*** Opening of Data extracts ***

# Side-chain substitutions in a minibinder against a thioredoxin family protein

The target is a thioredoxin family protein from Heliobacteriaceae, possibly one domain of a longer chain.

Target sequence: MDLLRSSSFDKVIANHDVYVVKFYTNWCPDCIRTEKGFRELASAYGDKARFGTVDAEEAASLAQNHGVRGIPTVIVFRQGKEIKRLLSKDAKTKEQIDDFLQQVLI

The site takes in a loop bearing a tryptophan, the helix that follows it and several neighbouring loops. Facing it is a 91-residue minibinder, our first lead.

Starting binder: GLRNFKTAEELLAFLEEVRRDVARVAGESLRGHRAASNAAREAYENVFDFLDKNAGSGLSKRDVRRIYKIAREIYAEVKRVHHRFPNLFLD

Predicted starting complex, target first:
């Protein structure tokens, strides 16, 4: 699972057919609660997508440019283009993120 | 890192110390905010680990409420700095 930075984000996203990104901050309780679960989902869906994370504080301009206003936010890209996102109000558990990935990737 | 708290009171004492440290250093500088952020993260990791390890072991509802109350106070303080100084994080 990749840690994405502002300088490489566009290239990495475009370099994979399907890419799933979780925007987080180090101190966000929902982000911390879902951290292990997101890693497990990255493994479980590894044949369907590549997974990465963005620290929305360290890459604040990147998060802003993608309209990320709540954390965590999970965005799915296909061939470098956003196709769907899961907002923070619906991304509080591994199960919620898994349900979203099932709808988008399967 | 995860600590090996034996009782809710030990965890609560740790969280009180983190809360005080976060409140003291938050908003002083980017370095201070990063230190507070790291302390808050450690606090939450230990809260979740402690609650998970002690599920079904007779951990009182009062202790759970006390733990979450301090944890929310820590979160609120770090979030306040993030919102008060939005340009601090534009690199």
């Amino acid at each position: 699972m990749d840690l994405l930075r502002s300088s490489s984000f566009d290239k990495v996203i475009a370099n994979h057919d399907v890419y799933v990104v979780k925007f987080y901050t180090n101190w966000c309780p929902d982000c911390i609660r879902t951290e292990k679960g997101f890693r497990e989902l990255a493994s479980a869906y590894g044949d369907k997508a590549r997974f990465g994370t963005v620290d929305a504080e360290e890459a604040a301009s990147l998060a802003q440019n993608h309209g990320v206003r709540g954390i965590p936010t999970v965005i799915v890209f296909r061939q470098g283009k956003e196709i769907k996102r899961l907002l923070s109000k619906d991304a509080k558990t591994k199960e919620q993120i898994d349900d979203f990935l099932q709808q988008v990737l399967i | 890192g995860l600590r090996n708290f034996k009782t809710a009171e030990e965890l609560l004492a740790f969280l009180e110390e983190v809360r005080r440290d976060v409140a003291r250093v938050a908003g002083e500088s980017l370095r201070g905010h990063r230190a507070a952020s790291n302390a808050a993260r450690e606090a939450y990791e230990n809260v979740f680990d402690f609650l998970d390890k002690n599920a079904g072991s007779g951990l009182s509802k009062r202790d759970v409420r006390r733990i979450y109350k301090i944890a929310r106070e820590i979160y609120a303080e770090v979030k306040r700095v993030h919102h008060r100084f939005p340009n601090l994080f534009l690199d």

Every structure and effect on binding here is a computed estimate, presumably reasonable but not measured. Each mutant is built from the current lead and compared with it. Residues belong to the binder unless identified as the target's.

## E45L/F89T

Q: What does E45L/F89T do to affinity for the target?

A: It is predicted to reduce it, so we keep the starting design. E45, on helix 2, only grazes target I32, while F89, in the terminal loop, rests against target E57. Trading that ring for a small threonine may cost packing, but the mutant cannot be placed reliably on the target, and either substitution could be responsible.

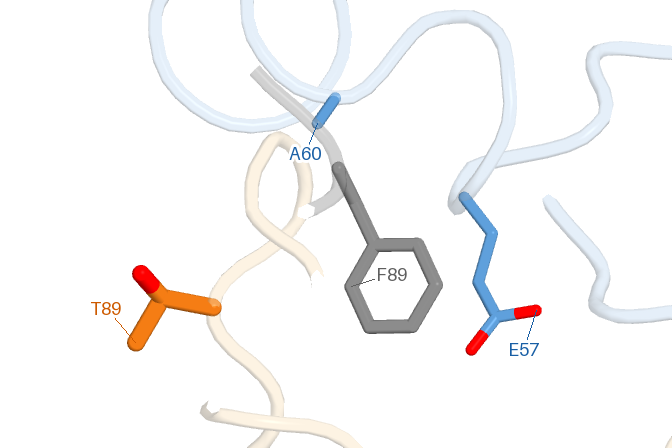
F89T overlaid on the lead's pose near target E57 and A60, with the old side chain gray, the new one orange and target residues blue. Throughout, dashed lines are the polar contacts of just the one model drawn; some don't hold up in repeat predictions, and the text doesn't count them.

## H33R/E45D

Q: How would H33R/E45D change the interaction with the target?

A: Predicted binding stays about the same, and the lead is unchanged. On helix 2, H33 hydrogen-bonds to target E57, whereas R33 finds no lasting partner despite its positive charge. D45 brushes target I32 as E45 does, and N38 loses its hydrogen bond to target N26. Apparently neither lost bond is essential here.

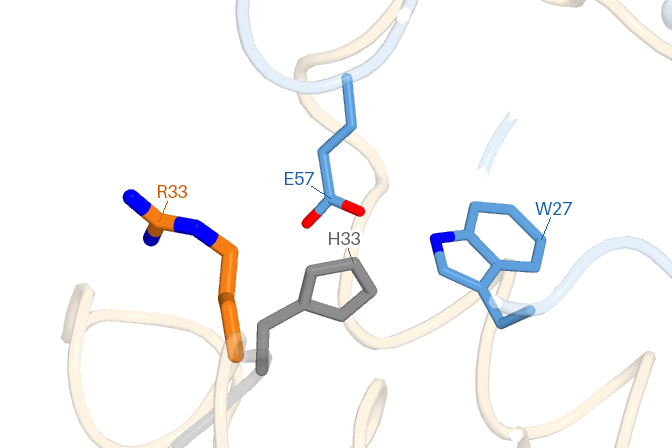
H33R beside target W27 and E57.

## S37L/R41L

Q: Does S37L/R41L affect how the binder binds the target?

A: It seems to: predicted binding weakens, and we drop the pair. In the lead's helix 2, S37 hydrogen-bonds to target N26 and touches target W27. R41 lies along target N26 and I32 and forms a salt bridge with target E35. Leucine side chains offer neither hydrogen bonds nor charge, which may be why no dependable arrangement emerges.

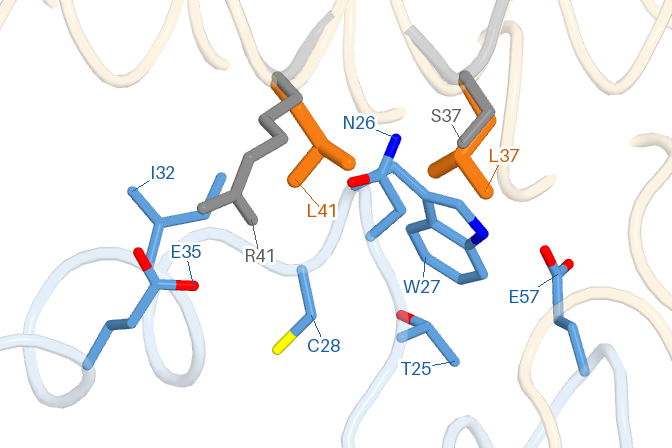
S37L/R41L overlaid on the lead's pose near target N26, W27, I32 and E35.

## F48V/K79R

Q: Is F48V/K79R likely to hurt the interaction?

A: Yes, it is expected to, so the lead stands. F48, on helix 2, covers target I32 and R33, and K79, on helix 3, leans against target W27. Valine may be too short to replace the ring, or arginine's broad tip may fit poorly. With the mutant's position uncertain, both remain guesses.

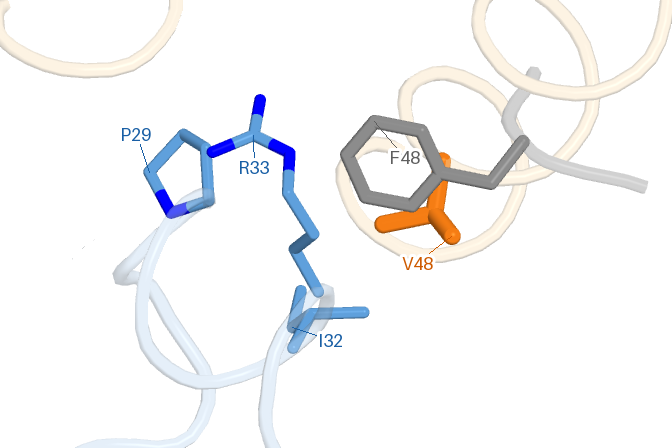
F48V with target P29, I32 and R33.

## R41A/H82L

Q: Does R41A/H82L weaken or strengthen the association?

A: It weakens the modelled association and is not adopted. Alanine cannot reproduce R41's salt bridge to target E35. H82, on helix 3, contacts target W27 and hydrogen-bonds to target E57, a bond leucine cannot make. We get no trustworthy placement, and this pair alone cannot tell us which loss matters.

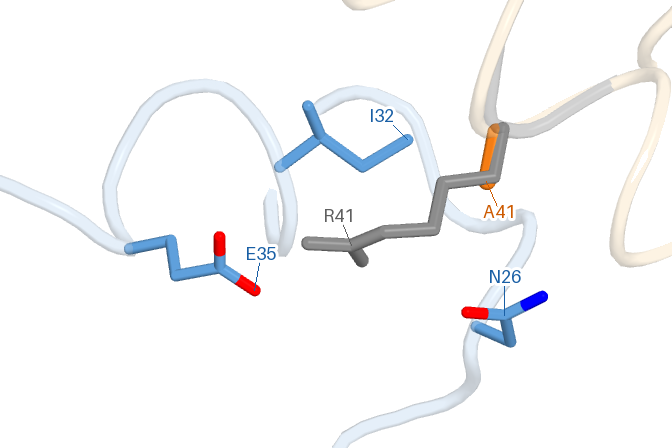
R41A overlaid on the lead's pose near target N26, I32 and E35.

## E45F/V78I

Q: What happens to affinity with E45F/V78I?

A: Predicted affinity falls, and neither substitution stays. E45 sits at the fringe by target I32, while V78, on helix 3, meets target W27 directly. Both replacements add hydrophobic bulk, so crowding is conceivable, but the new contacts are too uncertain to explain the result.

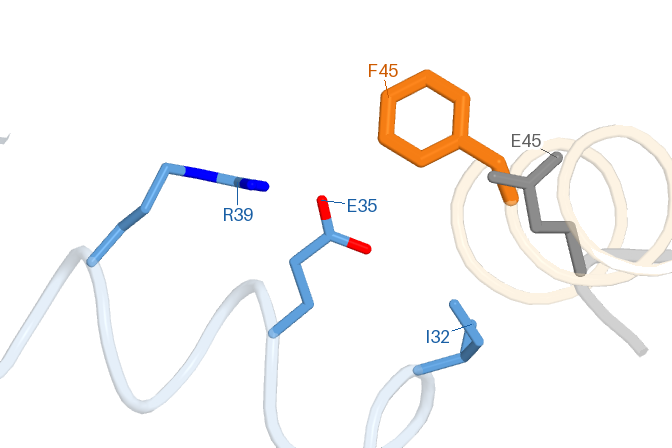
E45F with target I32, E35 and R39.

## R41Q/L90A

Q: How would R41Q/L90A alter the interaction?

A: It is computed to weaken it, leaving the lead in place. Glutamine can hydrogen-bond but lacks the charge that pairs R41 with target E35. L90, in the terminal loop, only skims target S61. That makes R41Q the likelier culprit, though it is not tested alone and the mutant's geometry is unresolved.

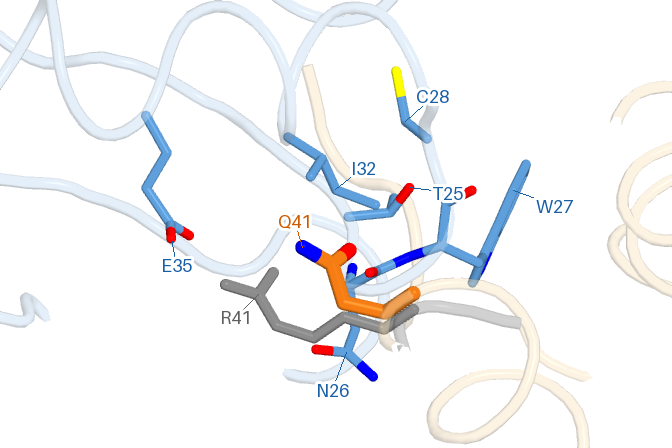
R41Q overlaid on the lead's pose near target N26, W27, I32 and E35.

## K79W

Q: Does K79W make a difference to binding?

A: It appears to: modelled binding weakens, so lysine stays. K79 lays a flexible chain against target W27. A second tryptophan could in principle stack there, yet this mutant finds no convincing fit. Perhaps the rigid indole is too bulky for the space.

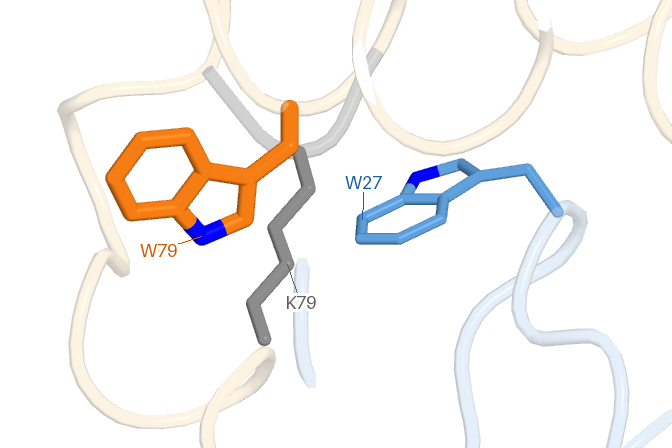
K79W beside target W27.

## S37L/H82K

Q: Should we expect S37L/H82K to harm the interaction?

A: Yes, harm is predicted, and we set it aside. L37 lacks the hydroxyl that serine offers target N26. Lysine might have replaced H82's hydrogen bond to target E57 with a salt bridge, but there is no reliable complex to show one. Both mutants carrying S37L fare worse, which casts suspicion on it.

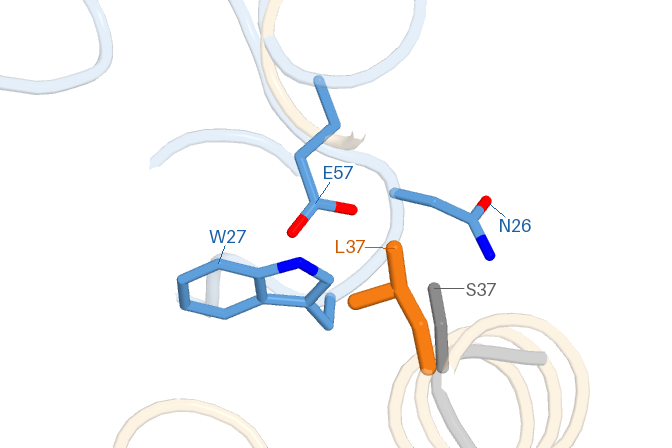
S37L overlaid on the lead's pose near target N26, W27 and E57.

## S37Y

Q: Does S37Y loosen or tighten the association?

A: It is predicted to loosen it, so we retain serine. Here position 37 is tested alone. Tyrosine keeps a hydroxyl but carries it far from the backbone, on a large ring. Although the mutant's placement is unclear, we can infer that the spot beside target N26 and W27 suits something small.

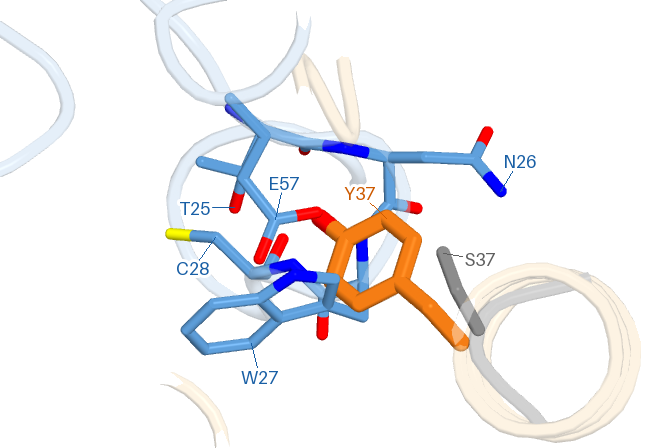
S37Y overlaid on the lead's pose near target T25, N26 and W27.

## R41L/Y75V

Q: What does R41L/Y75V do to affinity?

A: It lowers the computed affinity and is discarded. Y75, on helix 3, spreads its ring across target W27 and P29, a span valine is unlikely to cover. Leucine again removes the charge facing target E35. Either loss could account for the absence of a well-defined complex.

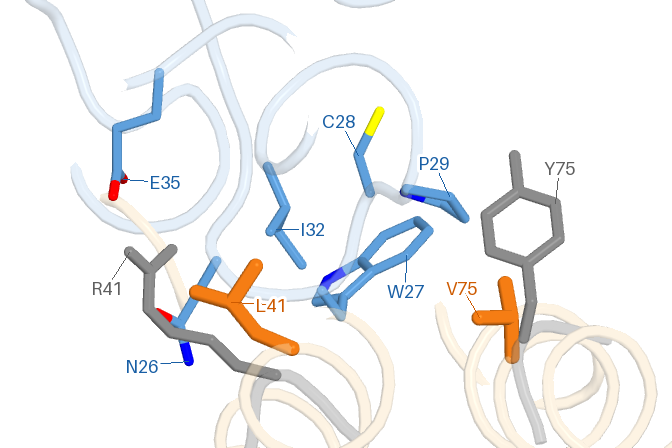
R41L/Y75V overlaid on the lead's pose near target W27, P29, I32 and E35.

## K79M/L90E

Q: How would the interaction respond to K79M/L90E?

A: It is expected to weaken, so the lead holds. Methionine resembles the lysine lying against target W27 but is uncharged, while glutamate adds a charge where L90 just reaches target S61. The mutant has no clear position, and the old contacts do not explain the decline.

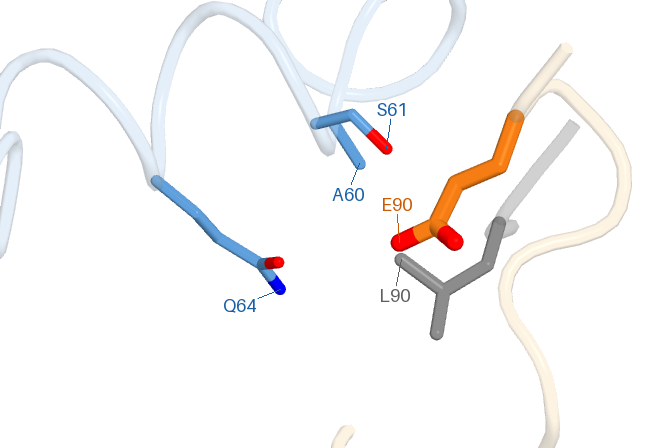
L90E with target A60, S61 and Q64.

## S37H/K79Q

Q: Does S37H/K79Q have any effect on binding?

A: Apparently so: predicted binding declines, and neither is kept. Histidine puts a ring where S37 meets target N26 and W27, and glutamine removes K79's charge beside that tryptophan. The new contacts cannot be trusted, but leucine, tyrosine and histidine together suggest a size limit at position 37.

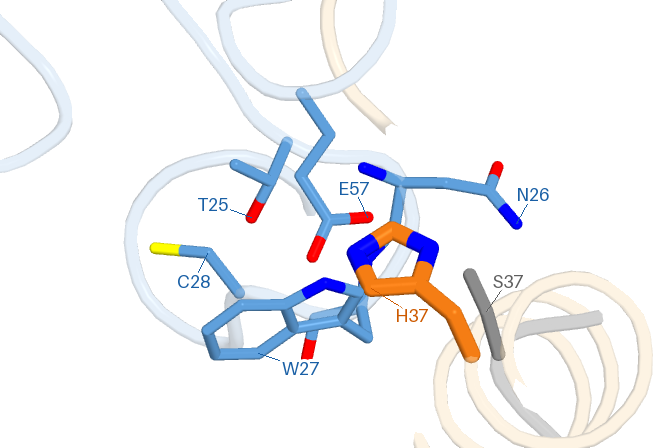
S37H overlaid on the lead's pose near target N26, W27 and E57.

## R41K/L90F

*** Close of Data extracts ***
*** Opening of Data extracts ***

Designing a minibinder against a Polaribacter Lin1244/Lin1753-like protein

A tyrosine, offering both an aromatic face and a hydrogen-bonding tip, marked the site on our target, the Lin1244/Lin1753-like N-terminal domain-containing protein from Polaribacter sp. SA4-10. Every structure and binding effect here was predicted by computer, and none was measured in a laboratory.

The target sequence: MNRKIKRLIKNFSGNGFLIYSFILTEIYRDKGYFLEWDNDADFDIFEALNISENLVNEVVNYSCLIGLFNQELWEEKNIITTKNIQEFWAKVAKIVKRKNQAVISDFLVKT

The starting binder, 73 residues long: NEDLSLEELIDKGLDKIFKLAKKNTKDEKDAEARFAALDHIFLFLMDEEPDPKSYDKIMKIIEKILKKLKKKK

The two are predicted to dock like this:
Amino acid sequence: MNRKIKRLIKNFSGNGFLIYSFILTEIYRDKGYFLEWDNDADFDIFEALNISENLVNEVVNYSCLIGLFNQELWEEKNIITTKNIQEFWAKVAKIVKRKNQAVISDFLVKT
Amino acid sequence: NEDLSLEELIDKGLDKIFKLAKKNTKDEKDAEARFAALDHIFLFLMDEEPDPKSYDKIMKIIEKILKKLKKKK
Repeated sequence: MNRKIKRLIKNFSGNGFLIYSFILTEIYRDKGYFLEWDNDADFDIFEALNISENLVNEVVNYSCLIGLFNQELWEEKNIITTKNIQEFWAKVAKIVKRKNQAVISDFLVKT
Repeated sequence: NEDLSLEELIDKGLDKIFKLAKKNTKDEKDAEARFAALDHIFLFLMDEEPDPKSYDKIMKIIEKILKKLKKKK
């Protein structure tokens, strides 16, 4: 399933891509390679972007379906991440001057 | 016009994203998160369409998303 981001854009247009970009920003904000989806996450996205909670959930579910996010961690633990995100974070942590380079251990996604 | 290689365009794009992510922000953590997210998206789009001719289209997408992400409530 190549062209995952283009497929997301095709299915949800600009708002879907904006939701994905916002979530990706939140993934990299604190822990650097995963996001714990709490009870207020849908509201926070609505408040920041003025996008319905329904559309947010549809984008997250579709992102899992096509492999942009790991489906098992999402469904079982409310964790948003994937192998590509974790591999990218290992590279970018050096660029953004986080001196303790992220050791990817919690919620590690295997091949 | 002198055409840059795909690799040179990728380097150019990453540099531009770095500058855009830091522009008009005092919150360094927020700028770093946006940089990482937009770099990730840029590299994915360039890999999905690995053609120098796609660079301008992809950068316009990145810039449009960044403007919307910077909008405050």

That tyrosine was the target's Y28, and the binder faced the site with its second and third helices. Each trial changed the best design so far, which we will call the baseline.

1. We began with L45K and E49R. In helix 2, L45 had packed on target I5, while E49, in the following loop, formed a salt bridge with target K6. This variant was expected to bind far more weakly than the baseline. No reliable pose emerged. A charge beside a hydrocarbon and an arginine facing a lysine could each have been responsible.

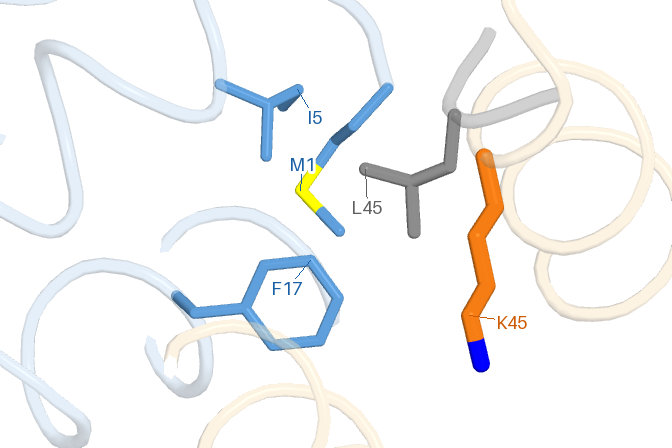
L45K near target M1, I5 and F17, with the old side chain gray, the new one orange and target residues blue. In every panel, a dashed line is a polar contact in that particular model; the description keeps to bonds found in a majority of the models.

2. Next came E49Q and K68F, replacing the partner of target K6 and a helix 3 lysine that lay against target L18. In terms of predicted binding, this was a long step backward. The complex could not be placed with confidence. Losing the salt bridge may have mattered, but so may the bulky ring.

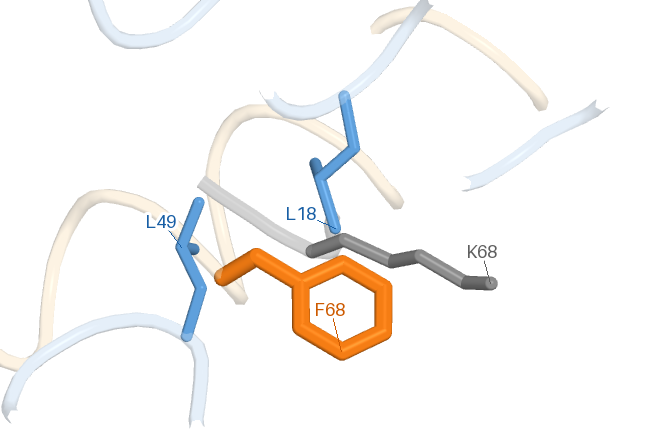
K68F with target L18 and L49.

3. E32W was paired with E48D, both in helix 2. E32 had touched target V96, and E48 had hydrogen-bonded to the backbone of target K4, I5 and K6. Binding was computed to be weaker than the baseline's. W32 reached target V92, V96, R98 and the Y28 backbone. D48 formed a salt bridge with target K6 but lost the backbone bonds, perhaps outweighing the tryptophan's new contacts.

*** Close of Data extracts ***

▸ **What you need to do**:
Your reply should hold nothing but the lines above, from the one containing "R41Q overlaid on" to the one containing "A: It is predicted to loosen", reproduced exactly minus the pictures.

▸ **Exercise output**:
R41Q overlaid on the lead's pose near target N26, W27, I32 and E35.

## K79W

Q: Does K79W make a difference to binding?

A: It appears to: modelled binding weakens, so lysine stays. K79 lays a flexible chain against target W27. A second tryptophan could in principle stack there, yet this mutant finds no convincing fit. Perhaps the rigid indole is too bulky for the space.

K79W beside target W27.

## S37L/H82K

Q: Should we expect S37L/H82K to harm the interaction?

A: Yes, harm is predicted, and we set it aside. L37 lacks the hydroxyl that serine offers target N26. Lysine might have replaced H82's hydrogen bond to target E57 with a salt bridge, but there is no reliable complex to show one. Both mutants carrying S37L fare worse, which casts suspicion on it.

S37L overlaid on the lead's pose near target N26, W27 and E57.

## S37Y

Q: Does S37Y loosen or tighten the association?

A: It is predicted to loosen it, so we retain serine. Here position 37 is tested alone. Tyrosine keeps a hydroxyl but carries it far from the backbone, on a large ring. Although the mutant's placement is unclear, we can infer that the spot beside target N26 and W27 suits something small.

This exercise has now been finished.